┌────────

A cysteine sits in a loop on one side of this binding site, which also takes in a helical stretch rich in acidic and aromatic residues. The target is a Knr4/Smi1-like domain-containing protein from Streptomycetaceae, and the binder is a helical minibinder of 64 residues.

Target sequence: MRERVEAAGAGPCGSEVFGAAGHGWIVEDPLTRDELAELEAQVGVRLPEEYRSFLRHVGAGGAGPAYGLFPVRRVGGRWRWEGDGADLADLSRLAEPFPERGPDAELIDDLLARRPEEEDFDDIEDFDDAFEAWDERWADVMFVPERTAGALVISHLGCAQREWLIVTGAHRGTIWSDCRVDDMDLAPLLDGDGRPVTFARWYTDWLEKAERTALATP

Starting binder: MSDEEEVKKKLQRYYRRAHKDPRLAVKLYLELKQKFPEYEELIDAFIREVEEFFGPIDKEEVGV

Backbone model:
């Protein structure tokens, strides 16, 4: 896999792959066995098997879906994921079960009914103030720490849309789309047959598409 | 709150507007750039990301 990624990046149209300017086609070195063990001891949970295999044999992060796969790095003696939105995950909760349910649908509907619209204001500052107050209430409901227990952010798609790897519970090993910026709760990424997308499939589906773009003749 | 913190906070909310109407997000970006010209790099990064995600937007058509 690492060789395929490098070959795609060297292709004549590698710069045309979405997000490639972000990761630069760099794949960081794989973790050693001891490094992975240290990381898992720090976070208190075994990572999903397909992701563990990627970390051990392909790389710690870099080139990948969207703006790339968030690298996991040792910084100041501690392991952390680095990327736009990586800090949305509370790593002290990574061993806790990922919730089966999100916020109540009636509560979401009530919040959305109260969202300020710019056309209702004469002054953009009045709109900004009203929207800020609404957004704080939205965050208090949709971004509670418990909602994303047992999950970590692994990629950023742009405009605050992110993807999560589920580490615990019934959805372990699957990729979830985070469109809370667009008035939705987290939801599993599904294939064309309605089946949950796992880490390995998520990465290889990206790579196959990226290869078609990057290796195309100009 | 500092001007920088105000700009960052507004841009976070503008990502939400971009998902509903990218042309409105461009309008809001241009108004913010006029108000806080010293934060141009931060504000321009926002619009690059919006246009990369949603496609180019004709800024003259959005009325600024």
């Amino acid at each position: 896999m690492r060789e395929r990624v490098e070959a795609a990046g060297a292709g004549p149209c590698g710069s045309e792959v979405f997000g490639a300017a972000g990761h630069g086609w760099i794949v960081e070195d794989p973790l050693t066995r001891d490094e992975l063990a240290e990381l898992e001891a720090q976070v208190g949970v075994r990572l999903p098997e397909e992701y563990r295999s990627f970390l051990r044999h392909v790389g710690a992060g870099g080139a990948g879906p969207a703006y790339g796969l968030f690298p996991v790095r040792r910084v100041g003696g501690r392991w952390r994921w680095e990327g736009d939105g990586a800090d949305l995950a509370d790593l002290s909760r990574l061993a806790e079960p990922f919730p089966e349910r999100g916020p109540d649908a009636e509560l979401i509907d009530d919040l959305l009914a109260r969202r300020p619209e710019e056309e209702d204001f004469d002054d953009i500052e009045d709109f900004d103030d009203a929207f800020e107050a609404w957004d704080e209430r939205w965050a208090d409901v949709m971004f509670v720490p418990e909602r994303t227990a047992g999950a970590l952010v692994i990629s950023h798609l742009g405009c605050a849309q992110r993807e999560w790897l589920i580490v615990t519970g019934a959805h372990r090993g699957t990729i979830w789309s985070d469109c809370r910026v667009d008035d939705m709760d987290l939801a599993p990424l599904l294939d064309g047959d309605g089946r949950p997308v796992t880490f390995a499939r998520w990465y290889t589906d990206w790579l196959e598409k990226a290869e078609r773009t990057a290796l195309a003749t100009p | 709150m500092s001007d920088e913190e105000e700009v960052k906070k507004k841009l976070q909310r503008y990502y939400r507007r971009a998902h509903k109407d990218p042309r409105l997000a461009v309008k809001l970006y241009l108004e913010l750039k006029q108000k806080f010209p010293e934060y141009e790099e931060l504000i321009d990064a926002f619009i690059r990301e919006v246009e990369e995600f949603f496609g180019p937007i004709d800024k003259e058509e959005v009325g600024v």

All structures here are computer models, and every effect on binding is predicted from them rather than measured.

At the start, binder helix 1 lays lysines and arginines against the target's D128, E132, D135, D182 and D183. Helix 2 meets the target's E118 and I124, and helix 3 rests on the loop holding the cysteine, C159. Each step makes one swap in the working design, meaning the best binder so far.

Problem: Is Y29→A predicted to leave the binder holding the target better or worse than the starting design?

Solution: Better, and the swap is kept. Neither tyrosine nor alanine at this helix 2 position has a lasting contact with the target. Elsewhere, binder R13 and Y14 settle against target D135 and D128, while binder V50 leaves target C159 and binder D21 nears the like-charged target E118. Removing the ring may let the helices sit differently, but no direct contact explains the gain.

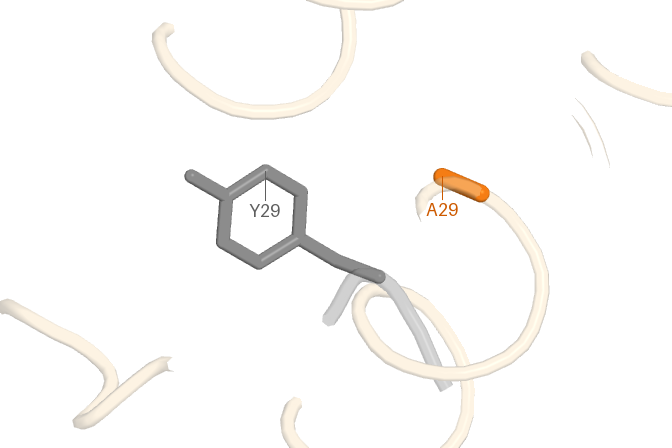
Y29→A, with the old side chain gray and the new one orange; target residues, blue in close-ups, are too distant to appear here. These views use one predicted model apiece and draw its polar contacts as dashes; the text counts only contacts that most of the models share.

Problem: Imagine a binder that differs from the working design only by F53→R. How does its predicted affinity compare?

└────────

### What this task involves
Search the records above for the string "than". Copy every line that contains it.

### Answer section
All structures here are computer models, and every effect on binding is predicted from them rather than measured.
Problem: Is Y29→A predicted to leave the binder holding the target better or worse than the starting design?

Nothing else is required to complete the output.